Featured Poet: John Grey
Good morning! Today is another Feature Friday and, marks the first submission from someone I wasn’t overly familiar with. I have seen his name appear across several platforms and enjoy the work I’ve read.
It’s also rather exciting, to receive work from someone unfamiliar. John has appeared across multiple websites and has a few books published, I’ll have the link to his latest work at the bottom.
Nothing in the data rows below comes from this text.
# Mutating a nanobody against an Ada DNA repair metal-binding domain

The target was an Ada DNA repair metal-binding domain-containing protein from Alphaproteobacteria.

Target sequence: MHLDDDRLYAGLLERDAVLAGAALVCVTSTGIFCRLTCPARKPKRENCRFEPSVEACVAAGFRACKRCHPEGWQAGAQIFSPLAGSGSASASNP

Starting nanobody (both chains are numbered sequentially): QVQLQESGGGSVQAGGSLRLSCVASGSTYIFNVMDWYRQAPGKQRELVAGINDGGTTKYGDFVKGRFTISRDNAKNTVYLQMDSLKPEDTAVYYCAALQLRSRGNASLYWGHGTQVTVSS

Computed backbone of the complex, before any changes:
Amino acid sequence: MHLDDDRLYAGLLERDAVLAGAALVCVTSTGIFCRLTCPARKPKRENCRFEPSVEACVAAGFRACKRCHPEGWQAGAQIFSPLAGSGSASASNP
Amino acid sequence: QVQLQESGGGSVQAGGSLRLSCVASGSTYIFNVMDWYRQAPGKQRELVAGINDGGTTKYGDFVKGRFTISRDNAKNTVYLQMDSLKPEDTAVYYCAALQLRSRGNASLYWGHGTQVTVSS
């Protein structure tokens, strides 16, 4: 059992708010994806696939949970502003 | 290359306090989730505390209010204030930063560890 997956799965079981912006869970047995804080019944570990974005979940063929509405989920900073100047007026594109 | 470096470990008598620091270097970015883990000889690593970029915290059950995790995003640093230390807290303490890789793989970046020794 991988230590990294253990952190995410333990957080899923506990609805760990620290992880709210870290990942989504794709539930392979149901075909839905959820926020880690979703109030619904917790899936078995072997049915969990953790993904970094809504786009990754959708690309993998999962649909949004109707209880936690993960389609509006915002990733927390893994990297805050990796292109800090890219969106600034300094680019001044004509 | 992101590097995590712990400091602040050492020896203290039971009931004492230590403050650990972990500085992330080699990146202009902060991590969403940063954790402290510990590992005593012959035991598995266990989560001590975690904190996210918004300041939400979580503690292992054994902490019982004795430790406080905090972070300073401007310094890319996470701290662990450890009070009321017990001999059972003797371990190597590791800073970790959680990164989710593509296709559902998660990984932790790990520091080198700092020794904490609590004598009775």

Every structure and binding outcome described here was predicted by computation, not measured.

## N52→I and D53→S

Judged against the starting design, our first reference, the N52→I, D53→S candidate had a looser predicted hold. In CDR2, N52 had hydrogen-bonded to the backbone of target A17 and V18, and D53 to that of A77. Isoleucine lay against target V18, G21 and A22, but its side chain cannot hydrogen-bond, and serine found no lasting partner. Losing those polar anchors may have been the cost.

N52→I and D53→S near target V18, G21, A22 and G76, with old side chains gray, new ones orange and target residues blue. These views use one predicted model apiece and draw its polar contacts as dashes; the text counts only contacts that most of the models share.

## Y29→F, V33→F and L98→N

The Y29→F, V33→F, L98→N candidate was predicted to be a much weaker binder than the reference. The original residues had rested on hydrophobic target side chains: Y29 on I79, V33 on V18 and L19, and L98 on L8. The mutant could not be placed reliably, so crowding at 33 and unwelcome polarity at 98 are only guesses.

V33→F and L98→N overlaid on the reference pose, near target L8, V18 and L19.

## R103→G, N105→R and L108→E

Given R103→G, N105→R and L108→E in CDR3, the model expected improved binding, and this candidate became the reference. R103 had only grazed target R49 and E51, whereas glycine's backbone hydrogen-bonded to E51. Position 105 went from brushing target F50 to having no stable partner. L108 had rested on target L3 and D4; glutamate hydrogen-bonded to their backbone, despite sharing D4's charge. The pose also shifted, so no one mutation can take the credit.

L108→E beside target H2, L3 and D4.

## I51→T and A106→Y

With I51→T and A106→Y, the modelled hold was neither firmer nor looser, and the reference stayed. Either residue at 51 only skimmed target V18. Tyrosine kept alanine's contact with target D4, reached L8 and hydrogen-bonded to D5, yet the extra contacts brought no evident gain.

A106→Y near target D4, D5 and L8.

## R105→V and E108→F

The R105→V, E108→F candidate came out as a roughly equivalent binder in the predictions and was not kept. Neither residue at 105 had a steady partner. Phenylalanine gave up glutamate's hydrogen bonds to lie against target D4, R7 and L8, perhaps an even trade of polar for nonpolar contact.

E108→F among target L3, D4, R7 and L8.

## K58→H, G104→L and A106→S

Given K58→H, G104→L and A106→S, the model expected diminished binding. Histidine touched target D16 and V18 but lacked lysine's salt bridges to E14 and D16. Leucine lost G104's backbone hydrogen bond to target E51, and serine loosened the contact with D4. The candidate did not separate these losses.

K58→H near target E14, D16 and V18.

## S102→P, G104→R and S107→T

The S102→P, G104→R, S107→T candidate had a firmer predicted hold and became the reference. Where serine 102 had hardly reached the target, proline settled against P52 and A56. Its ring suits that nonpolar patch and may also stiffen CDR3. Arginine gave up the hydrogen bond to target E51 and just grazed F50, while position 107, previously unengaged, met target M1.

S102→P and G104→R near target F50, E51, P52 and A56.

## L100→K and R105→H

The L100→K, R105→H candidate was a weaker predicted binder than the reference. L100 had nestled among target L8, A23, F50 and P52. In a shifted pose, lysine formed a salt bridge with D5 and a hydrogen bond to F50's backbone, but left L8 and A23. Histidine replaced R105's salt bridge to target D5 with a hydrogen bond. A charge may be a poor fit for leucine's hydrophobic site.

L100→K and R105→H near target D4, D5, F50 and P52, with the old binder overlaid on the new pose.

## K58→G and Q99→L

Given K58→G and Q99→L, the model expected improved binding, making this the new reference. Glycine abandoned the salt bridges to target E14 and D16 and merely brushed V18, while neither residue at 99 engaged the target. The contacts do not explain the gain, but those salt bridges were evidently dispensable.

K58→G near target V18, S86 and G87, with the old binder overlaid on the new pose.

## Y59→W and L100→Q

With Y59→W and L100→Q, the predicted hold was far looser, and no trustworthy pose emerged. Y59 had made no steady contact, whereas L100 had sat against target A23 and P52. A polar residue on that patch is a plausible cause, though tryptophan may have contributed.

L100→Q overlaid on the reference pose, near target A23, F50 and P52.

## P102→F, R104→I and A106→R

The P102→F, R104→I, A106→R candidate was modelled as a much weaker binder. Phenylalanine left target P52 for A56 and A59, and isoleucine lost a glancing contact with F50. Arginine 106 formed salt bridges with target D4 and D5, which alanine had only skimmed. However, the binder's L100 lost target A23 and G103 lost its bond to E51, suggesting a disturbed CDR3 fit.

In the meantime, here are five poems by him.
DRAFT HORSES
Two draft horses pull the plow across the field.
I know it's history recreated for the amusement
of our education.
Any real field would go under the tractor.
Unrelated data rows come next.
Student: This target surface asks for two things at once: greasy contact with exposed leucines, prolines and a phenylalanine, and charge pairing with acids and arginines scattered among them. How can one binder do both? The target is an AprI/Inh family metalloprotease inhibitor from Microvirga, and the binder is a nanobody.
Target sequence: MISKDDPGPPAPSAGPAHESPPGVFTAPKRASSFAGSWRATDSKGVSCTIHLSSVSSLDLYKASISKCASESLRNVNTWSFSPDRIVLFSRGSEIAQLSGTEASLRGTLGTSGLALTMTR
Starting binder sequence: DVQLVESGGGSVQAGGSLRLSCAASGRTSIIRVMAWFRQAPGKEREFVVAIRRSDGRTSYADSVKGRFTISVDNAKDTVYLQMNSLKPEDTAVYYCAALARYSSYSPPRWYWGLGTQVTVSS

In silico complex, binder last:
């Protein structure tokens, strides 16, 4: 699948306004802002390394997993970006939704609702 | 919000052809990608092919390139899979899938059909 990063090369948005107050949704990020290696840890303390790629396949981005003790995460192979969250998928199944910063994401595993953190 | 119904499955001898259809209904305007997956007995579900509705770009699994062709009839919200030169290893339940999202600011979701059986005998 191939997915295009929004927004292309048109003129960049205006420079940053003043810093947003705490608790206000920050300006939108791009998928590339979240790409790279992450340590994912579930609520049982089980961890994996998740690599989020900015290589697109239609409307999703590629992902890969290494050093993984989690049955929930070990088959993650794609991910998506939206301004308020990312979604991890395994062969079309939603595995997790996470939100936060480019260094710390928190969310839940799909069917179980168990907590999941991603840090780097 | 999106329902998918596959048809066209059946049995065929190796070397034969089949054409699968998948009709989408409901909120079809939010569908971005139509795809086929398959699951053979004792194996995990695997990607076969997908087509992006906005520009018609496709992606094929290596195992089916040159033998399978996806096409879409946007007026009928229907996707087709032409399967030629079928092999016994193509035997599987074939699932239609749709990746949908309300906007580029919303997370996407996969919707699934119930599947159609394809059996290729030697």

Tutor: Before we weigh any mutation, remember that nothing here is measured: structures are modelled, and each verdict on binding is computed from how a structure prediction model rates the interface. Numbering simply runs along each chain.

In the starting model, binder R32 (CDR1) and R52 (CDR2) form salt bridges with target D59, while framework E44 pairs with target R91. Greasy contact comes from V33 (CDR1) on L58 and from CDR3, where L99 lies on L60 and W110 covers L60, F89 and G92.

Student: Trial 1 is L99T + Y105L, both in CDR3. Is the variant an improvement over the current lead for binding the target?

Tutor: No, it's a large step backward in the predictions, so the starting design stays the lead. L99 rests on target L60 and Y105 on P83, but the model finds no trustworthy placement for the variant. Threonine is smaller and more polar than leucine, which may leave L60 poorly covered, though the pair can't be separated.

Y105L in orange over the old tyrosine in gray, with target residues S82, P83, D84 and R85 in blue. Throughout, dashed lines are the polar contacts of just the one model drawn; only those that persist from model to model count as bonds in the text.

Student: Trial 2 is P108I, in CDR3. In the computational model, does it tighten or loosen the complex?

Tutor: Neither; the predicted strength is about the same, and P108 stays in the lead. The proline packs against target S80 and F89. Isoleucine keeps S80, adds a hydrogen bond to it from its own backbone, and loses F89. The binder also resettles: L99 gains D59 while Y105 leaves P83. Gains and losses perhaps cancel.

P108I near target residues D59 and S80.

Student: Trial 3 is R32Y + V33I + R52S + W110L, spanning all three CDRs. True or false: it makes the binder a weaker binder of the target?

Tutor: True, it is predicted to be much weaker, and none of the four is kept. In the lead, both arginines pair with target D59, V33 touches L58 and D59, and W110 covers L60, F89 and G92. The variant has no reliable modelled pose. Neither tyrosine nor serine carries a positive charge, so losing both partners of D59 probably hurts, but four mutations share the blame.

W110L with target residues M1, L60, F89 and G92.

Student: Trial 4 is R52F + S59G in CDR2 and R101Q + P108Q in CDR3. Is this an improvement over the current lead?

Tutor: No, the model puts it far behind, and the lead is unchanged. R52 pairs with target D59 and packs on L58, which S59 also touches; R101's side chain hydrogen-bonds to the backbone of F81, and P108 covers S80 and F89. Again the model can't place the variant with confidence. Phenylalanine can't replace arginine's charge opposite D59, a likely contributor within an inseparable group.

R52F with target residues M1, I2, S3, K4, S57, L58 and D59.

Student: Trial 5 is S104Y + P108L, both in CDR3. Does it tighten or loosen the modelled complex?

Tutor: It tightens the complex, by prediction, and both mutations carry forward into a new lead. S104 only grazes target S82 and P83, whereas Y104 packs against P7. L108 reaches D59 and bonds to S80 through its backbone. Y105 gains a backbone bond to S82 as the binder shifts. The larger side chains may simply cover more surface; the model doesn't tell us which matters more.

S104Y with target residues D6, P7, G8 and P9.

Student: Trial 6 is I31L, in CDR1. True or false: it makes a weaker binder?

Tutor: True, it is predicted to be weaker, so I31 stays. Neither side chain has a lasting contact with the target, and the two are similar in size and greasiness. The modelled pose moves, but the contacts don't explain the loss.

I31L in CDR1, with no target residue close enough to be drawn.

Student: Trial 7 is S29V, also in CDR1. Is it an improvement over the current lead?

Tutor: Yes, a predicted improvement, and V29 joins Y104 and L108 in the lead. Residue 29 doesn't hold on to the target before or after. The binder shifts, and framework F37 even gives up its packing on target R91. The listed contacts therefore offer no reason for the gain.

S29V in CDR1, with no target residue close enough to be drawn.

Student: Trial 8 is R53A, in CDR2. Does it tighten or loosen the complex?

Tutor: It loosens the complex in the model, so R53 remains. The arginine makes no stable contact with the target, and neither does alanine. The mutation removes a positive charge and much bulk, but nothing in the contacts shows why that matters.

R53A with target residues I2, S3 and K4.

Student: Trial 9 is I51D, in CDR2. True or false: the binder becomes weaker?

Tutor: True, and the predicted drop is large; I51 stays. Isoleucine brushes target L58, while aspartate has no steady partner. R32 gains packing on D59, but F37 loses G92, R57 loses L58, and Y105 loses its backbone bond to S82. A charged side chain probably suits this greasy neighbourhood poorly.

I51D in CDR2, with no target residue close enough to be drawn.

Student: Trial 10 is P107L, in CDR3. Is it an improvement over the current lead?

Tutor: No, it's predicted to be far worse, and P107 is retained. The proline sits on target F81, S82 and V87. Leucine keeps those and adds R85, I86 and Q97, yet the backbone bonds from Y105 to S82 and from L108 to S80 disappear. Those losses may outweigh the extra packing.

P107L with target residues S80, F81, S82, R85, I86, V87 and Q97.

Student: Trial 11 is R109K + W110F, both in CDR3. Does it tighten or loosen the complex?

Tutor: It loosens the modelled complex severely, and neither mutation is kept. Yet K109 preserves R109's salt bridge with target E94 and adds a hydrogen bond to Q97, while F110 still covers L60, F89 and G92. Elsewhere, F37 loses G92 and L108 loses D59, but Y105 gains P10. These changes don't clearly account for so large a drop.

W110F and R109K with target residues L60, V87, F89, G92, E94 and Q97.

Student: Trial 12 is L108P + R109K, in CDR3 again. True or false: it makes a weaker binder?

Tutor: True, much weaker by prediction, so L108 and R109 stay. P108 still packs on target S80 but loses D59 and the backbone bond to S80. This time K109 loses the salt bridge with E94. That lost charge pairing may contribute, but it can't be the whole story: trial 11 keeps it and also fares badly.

There'd be no two behemoths harnessed
to clunking, ancient machinery,
no farmer gripping tight to rope and chain,
grinding out the old growth,
prepping the land for seed.
But how it used to be tops how it is.
Dull hooves stomp the earth relentlessly.
Nostrils dine on their own sweat.
Heavy brown vein-striped heads,
trunk-like legs,
strain against ground's high rocky tension,
sway the bellies free.
"Don't worry," says a guide in period costume.
"On the hour, Gus and Diamond are unhooked,
toweled down, left to rest and nibble in a grassy meadow."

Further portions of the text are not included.